» **WORK TASK**
Extract all lines that hold "binding" from the records below.

━━━━━ SOURCE MATERIAL

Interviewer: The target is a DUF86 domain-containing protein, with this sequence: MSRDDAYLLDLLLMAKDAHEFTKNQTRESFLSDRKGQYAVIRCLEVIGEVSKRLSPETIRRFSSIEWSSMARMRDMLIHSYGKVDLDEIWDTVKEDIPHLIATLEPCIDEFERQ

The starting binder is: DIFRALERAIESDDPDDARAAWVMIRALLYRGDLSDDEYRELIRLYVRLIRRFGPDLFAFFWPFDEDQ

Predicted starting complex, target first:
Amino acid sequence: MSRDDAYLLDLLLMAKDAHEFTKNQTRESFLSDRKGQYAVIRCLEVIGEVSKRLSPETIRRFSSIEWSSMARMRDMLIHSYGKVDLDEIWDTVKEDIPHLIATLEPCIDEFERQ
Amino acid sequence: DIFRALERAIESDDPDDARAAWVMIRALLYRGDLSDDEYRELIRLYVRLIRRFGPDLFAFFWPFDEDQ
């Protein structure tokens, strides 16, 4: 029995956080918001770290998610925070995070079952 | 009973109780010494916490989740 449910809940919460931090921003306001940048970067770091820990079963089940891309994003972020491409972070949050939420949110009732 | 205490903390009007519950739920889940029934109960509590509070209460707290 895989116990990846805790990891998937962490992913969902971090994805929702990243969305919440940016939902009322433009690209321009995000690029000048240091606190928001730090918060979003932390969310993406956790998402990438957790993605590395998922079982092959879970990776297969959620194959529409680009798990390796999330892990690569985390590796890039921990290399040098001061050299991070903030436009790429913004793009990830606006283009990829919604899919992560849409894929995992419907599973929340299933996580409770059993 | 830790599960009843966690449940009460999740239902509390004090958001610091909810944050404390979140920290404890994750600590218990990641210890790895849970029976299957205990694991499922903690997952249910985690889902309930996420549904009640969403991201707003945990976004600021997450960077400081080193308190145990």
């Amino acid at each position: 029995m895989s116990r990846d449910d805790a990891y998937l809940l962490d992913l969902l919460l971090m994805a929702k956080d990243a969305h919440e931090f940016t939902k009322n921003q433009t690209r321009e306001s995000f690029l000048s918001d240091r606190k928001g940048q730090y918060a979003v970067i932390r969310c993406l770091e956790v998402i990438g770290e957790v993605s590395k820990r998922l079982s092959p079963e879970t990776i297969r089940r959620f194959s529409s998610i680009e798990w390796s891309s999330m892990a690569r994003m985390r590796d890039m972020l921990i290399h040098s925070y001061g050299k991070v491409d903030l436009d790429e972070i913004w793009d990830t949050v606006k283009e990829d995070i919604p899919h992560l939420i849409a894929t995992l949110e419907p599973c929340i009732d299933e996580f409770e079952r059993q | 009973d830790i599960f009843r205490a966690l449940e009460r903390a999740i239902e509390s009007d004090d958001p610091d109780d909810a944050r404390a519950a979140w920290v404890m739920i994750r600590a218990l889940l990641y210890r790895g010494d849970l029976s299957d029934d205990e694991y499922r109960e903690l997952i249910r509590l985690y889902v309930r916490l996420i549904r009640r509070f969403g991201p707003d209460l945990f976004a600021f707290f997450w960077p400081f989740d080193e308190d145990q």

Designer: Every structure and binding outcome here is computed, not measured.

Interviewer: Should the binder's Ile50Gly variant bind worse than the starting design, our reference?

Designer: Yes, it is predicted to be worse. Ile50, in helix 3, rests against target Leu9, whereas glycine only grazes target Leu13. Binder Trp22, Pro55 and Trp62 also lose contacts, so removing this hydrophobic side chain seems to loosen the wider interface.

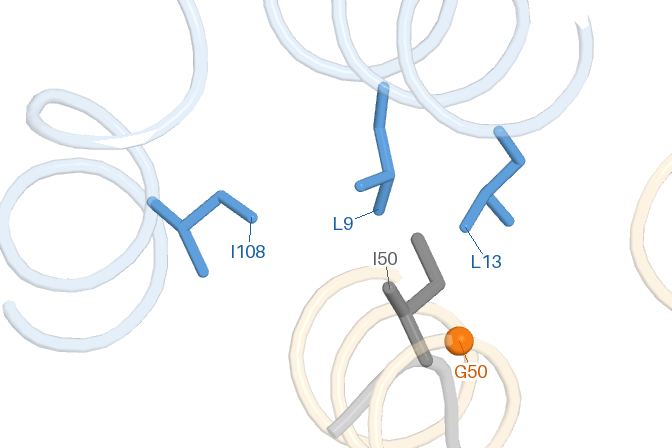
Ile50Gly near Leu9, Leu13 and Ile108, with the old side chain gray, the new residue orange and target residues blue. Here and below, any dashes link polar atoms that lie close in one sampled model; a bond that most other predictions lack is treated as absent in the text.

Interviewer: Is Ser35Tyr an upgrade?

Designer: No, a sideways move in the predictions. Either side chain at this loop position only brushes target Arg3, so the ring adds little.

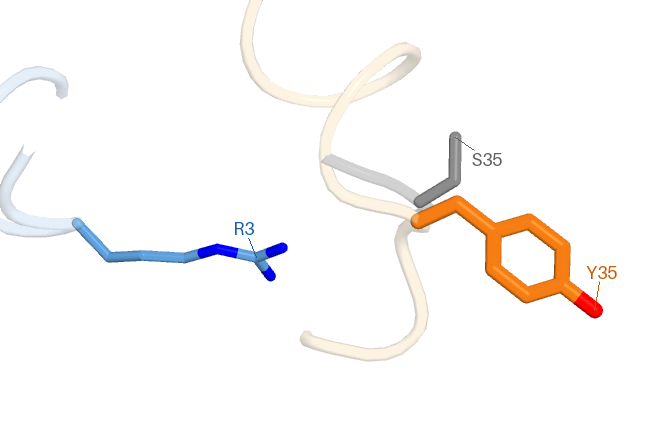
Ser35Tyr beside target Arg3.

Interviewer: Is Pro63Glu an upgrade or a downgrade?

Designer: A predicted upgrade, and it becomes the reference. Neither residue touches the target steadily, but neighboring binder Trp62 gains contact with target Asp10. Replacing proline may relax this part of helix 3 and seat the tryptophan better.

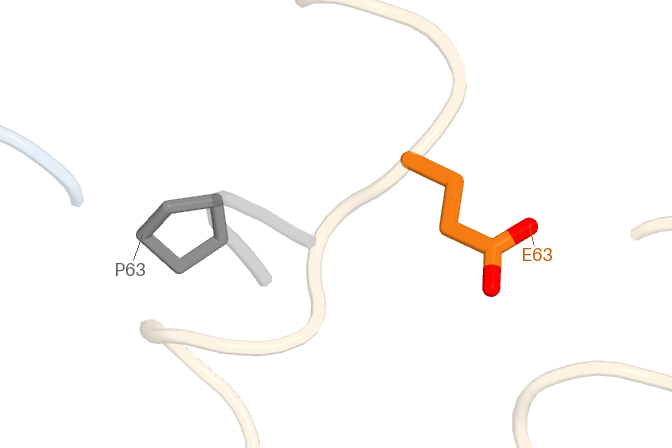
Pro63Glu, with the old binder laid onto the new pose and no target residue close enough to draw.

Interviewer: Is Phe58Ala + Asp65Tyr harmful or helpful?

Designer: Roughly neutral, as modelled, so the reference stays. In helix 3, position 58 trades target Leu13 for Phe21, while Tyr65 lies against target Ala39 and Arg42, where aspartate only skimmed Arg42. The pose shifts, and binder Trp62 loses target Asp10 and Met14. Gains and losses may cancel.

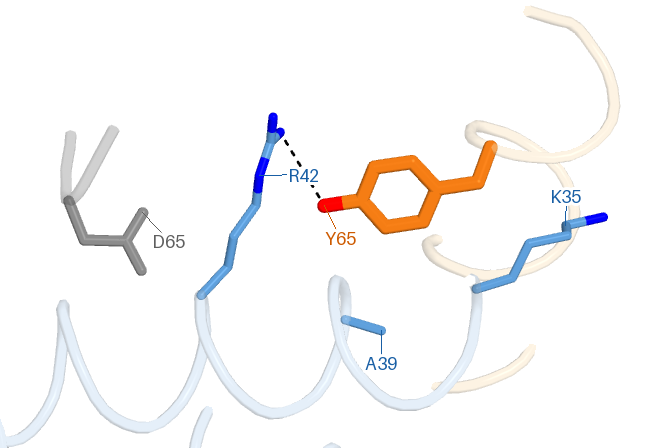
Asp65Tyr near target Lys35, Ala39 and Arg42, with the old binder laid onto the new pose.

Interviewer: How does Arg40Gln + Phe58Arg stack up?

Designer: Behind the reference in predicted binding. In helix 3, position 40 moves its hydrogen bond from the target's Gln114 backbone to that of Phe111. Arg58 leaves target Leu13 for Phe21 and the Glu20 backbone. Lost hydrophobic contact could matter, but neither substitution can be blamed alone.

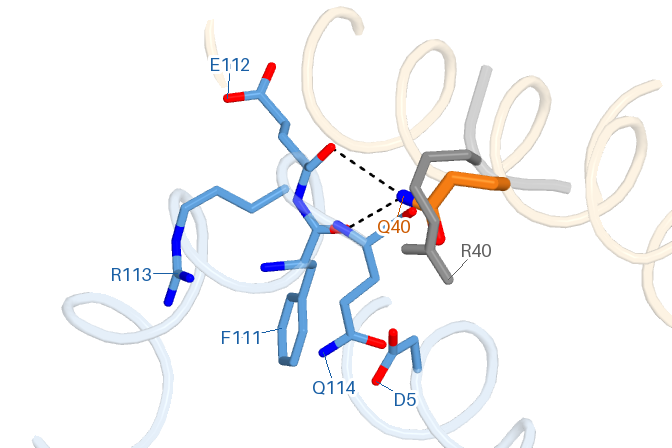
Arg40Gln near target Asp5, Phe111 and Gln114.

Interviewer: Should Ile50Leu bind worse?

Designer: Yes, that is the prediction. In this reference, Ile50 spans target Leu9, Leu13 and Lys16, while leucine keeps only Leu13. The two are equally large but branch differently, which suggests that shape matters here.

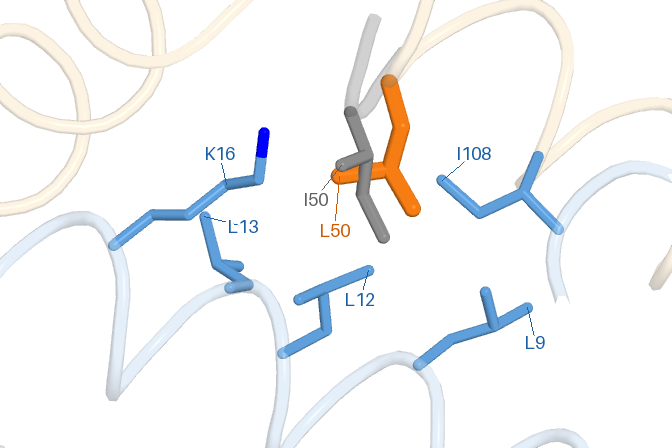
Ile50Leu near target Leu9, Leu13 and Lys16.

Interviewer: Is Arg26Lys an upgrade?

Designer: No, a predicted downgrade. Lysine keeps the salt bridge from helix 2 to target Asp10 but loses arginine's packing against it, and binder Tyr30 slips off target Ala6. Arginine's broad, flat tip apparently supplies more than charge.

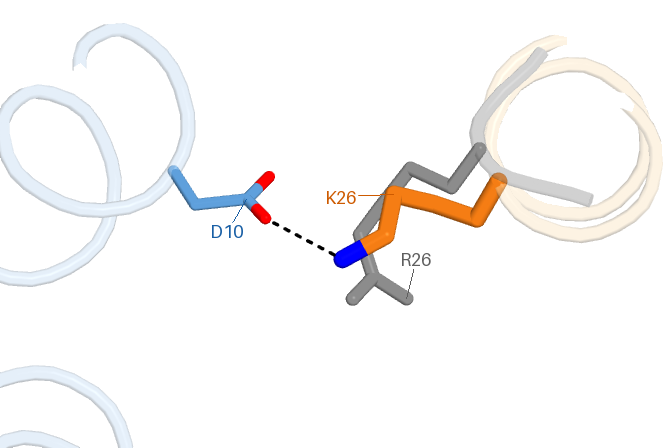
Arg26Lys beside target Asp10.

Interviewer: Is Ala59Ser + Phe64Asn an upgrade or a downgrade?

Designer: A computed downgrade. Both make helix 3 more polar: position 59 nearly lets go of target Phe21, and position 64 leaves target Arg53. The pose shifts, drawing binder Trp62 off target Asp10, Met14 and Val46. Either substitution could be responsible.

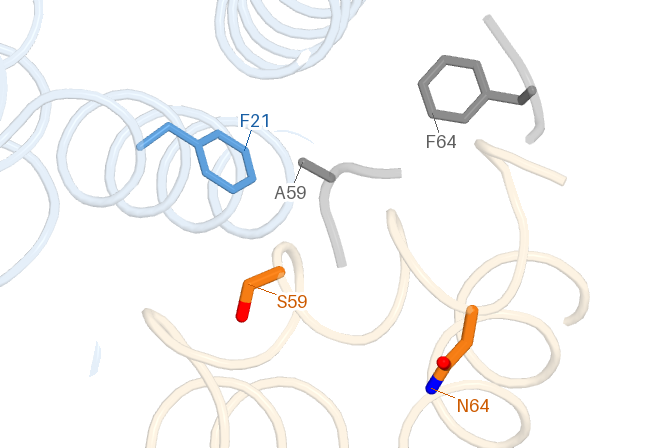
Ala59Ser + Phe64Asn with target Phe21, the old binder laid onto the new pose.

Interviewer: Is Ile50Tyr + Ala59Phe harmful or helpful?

━━━━━━━━━━

» **TASK RESPONSE**
Designer: Every structure and binding outcome here is computed, not measured.
Designer: Behind the reference in predicted binding. In helix 3, position 40 moves its hydrogen bond from the target's Gln114 backbone to that of Phe111. Arg58 leaves target Leu13 for Phe21 and the Glu20 backbone. Lost hydrophobic contact could matter, but neither substitution can be blamed alone.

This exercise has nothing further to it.